Provided material:
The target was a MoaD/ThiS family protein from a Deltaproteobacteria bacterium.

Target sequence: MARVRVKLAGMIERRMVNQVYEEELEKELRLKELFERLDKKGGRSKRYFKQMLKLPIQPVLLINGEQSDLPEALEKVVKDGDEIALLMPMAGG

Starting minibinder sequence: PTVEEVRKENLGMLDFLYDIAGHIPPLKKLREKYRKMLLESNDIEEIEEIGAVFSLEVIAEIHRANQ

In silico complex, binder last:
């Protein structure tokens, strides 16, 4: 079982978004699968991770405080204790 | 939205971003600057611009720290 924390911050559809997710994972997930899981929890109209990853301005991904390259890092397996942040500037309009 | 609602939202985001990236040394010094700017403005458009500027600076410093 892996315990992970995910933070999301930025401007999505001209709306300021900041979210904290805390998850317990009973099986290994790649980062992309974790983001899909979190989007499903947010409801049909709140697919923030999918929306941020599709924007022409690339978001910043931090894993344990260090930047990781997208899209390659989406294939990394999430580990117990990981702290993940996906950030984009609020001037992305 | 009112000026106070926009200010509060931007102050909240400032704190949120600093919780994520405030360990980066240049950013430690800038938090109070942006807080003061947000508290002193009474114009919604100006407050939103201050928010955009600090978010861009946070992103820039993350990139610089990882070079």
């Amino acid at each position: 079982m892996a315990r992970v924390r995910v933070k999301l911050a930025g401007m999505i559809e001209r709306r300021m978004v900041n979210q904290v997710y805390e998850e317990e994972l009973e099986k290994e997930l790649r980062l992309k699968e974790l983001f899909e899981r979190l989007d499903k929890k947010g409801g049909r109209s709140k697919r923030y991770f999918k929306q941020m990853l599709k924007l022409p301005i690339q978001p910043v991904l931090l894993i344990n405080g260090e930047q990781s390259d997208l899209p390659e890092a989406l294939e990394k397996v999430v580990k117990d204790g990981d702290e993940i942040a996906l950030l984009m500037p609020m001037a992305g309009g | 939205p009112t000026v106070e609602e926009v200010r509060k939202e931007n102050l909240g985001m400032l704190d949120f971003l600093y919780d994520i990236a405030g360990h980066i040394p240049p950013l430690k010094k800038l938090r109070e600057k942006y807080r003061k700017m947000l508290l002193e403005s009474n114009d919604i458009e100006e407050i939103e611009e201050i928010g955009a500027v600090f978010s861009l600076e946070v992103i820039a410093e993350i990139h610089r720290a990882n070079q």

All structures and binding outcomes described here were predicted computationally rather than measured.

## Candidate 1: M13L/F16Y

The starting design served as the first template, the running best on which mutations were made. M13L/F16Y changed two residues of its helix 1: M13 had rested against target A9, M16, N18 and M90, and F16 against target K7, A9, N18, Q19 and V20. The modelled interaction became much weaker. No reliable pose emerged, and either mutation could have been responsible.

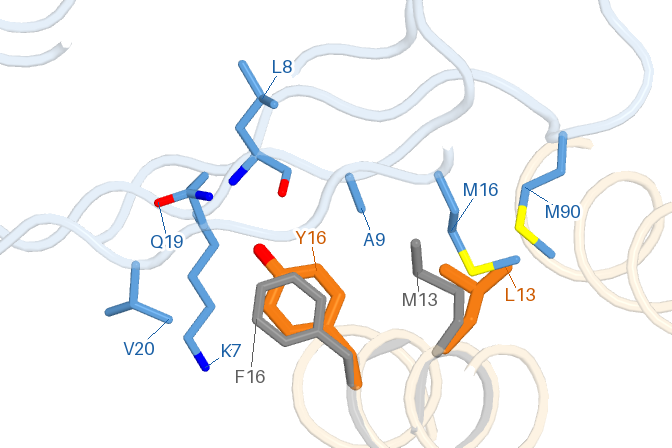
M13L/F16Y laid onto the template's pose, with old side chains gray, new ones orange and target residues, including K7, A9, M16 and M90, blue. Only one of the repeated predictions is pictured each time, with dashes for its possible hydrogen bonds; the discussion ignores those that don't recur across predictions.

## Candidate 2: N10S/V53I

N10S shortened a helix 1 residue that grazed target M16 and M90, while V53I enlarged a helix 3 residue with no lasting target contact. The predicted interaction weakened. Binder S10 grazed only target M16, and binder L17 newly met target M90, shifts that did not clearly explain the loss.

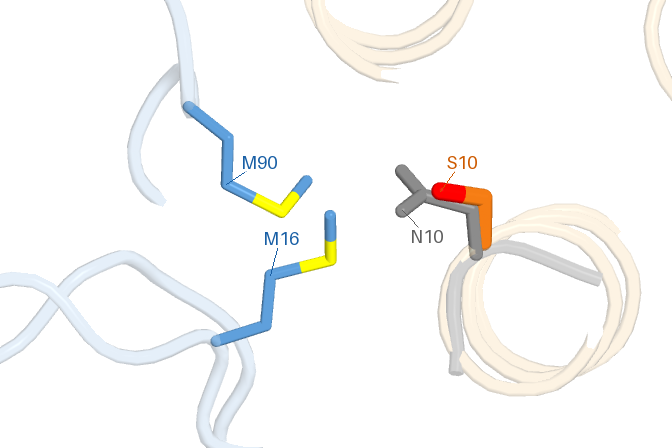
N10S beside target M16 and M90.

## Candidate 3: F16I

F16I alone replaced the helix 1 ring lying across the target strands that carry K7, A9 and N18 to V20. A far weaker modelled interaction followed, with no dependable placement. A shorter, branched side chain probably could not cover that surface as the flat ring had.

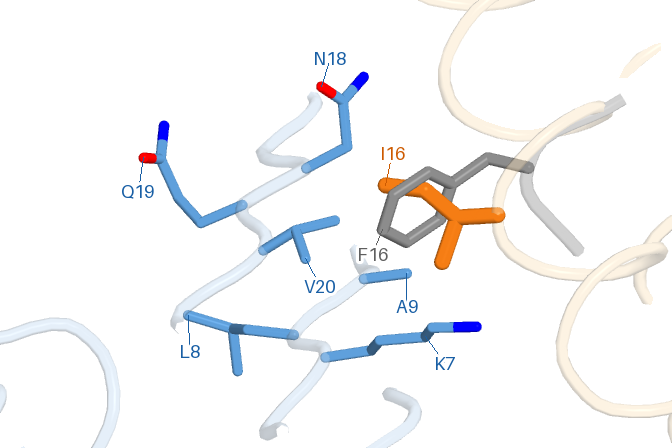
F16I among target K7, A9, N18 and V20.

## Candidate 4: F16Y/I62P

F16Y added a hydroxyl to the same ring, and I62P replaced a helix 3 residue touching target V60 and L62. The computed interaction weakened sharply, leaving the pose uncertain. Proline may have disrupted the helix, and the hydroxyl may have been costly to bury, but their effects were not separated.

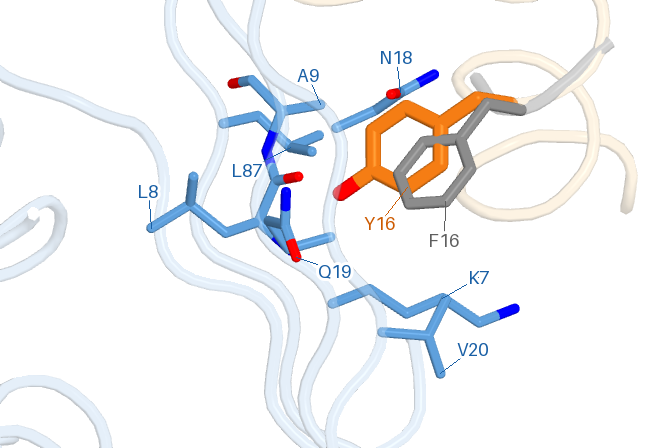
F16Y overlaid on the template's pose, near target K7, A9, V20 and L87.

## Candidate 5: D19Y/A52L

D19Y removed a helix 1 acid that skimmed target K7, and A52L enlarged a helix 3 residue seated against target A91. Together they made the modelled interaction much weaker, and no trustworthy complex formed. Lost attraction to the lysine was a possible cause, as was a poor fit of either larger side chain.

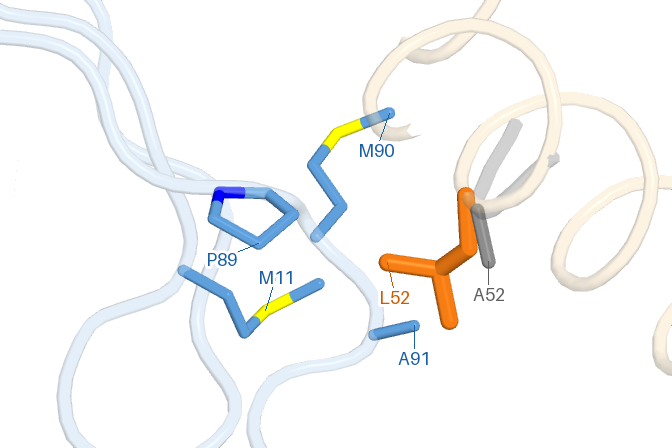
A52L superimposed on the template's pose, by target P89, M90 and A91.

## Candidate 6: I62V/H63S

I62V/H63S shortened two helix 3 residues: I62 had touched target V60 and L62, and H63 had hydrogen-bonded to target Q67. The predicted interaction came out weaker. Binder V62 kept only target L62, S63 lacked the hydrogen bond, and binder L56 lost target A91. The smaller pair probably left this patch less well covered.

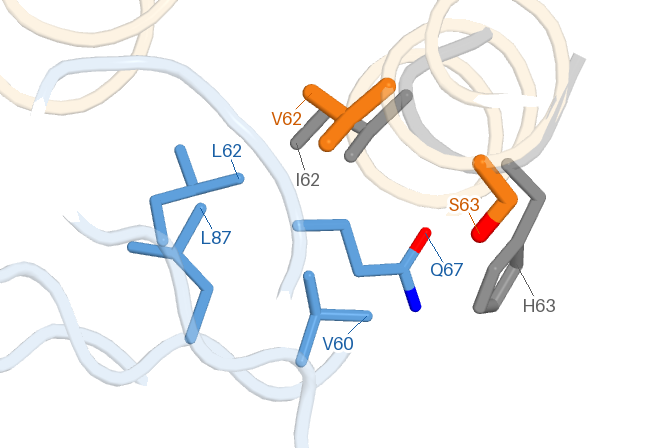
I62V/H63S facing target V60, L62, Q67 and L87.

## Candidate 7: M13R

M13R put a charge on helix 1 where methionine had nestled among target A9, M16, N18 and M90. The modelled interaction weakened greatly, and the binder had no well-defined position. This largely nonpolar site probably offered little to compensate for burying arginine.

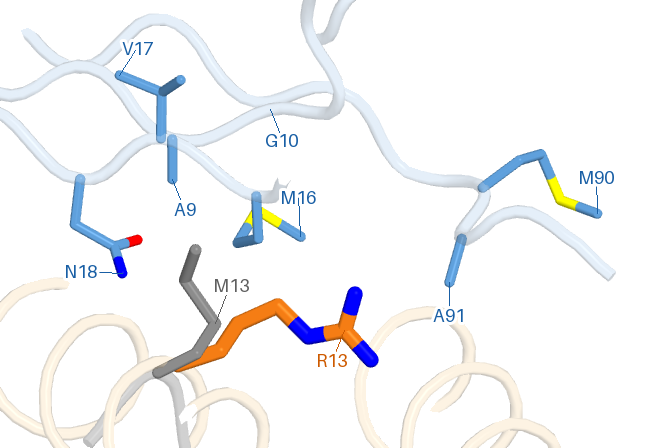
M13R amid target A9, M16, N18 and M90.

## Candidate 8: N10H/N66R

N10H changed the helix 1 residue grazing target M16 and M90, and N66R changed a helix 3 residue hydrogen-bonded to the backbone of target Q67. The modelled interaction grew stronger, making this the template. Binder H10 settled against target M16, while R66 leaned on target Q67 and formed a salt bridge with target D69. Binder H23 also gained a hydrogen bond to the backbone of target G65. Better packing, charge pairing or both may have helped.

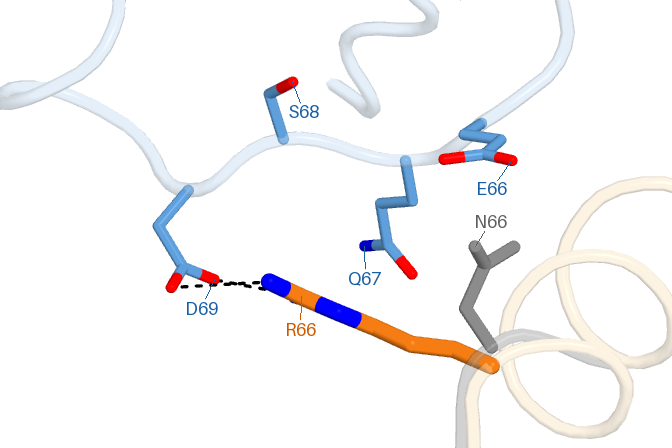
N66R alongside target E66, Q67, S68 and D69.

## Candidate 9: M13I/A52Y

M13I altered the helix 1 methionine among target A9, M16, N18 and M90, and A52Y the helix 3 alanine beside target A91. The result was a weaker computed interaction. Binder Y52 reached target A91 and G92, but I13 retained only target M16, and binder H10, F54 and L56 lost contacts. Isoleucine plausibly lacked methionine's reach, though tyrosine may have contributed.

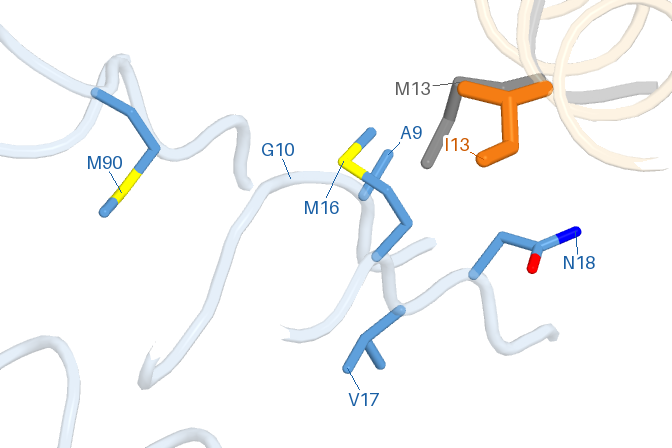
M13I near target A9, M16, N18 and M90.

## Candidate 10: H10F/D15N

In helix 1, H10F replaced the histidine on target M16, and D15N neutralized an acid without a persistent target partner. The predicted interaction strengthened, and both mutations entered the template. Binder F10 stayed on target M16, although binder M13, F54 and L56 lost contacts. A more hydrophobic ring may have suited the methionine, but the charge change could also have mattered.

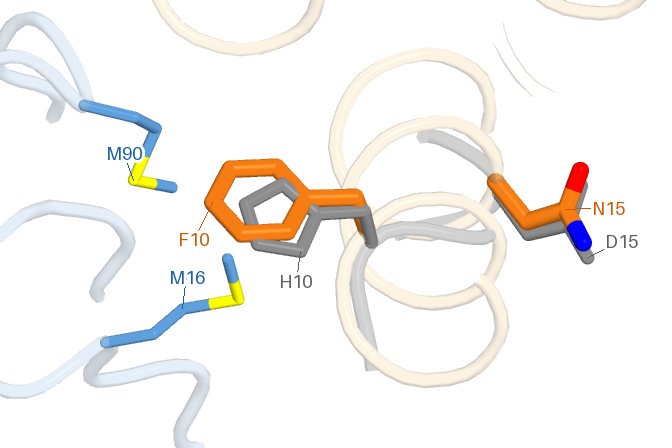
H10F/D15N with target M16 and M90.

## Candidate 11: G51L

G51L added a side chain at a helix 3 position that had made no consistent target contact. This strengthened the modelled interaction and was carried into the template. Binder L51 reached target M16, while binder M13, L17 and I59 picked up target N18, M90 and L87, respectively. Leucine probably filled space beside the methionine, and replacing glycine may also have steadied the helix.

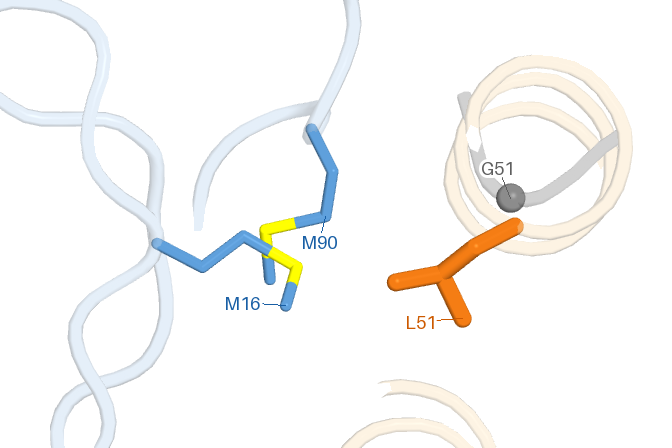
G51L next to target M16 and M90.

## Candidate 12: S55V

To do:
Leave the images aside and return the records above exactly as written.

Output for this exercise:
The target was a MoaD/ThiS family protein from a Deltaproteobacteria bacterium.

Target sequence: MARVRVKLAGMIERRMVNQVYEEELEKELRLKELFERLDKKGGRSKRYFKQMLKLPIQPVLLINGEQSDLPEALEKVVKDGDEIALLMPMAGG

Starting minibinder sequence: PTVEEVRKENLGMLDFLYDIAGHIPPLKKLREKYRKMLLESNDIEEIEEIGAVFSLEVIAEIHRANQ

In silico complex, binder last:
């Protein structure tokens, strides 16, 4: 079982978004699968991770405080204790 | 939205971003600057611009720290 924390911050559809997710994972997930899981929890109209990853301005991904390259890092397996942040500037309009 | 609602939202985001990236040394010094700017403005458009500027600076410093 892996315990992970995910933070999301930025401007999505001209709306300021900041979210904290805390998850317990009973099986290994790649980062992309974790983001899909979190989007499903947010409801049909709140697919923030999918929306941020599709924007022409690339978001910043931090894993344990260090930047990781997208899209390659989406294939990394999430580990117990990981702290993940996906950030984009609020001037992305 | 009112000026106070926009200010509060931007102050909240400032704190949120600093919780994520405030360990980066240049950013430690800038938090109070942006807080003061947000508290002193009474114009919604100006407050939103201050928010955009600090978010861009946070992103820039993350990139610089990882070079």
């Amino acid at each position: 079982m892996a315990r992970v924390r995910v933070k999301l911050a930025g401007m999505i559809e001209r709306r300021m978004v900041n979210q904290v997710y805390e998850e317990e994972l009973e099986k290994e997930l790649r980062l992309k699968e974790l983001f899909e899981r979190l989007d499903k929890k947010g409801g049909r109209s709140k697919r923030y991770f999918k929306q941020m990853l599709k924007l022409p301005i690339q978001p910043v991904l931090l894993i344990n405080g260090e930047q990781s390259d997208l899209p390659e890092a989406l294939e990394k397996v999430v580990k117990d204790g990981d702290e993940i942040a996906l950030l984009m500037p609020m001037a992305g309009g | 939205p009112t000026v106070e609602e926009v200010r509060k939202e931007n102050l909240g985001m400032l704190d949120f971003l600093y919780d994520i990236a405030g360990h980066i040394p240049p950013l430690k010094k800038l938090r109070e600057k942006y807080r003061k700017m947000l508290l002193e403005s009474n114009d919604i458009e100006e407050i939103e611009e201050i928010g955009a500027v600090f978010s861009l600076e946070v992103i820039a410093e993350i990139h610089r720290a990882n070079q």

All structures and binding outcomes described here were predicted computationally rather than measured.

## Candidate 1: M13L/F16Y

The starting design served as the first template, the running best on which mutations were made. M13L/F16Y changed two residues of its helix 1: M13 had rested against target A9, M16, N18 and M90, and F16 against target K7, A9, N18, Q19 and V20. The modelled interaction became much weaker. No reliable pose emerged, and either mutation could have been responsible.

M13L/F16Y laid onto the template's pose, with old side chains gray, new ones orange and target residues, including K7, A9, M16 and M90, blue. Only one of the repeated predictions is pictured each time, with dashes for its possible hydrogen bonds; the discussion ignores those that don't recur across predictions.

## Candidate 2: N10S/V53I

N10S shortened a helix 1 residue that grazed target M16 and M90, while V53I enlarged a helix 3 residue with no lasting target contact. The predicted interaction weakened. Binder S10 grazed only target M16, and binder L17 newly met target M90, shifts that did not clearly explain the loss.

N10S beside target M16 and M90.

## Candidate 3: F16I

F16I alone replaced the helix 1 ring lying across the target strands that carry K7, A9 and N18 to V20. A far weaker modelled interaction followed, with no dependable placement. A shorter, branched side chain probably could not cover that surface as the flat ring had.

F16I among target K7, A9, N18 and V20.

## Candidate 4: F16Y/I62P

F16Y added a hydroxyl to the same ring, and I62P replaced a helix 3 residue touching target V60 and L62. The computed interaction weakened sharply, leaving the pose uncertain. Proline may have disrupted the helix, and the hydroxyl may have been costly to bury, but their effects were not separated.

F16Y overlaid on the template's pose, near target K7, A9, V20 and L87.

## Candidate 5: D19Y/A52L

D19Y removed a helix 1 acid that skimmed target K7, and A52L enlarged a helix 3 residue seated against target A91. Together they made the modelled interaction much weaker, and no trustworthy complex formed. Lost attraction to the lysine was a possible cause, as was a poor fit of either larger side chain.

A52L superimposed on the template's pose, by target P89, M90 and A91.

## Candidate 6: I62V/H63S

I62V/H63S shortened two helix 3 residues: I62 had touched target V60 and L62, and H63 had hydrogen-bonded to target Q67. The predicted interaction came out weaker. Binder V62 kept only target L62, S63 lacked the hydrogen bond, and binder L56 lost target A91. The smaller pair probably left this patch less well covered.

I62V/H63S facing target V60, L62, Q67 and L87.

## Candidate 7: M13R

M13R put a charge on helix 1 where methionine had nestled among target A9, M16, N18 and M90. The modelled interaction weakened greatly, and the binder had no well-defined position. This largely nonpolar site probably offered little to compensate for burying arginine.

M13R amid target A9, M16, N18 and M90.

## Candidate 8: N10H/N66R

N10H changed the helix 1 residue grazing target M16 and M90, and N66R changed a helix 3 residue hydrogen-bonded to the backbone of target Q67. The modelled interaction grew stronger, making this the template. Binder H10 settled against target M16, while R66 leaned on target Q67 and formed a salt bridge with target D69. Binder H23 also gained a hydrogen bond to the backbone of target G65. Better packing, charge pairing or both may have helped.

N66R alongside target E66, Q67, S68 and D69.

## Candidate 9: M13I/A52Y

M13I altered the helix 1 methionine among target A9, M16, N18 and M90, and A52Y the helix 3 alanine beside target A91. The result was a weaker computed interaction. Binder Y52 reached target A91 and G92, but I13 retained only target M16, and binder H10, F54 and L56 lost contacts. Isoleucine plausibly lacked methionine's reach, though tyrosine may have contributed.

M13I near target A9, M16, N18 and M90.

## Candidate 10: H10F/D15N

In helix 1, H10F replaced the histidine on target M16, and D15N neutralized an acid without a persistent target partner. The predicted interaction strengthened, and both mutations entered the template. Binder F10 stayed on target M16, although binder M13, F54 and L56 lost contacts. A more hydrophobic ring may have suited the methionine, but the charge change could also have mattered.

H10F/D15N with target M16 and M90.

## Candidate 11: G51L

G51L added a side chain at a helix 3 position that had made no consistent target contact. This strengthened the modelled interaction and was carried into the template. Binder L51 reached target M16, while binder M13, L17 and I59 picked up target N18, M90 and L87, respectively. Leucine probably filled space beside the methionine, and replacing glycine may also have steadied the helix.

G51L next to target M16 and M90.

## Candidate 12: S55V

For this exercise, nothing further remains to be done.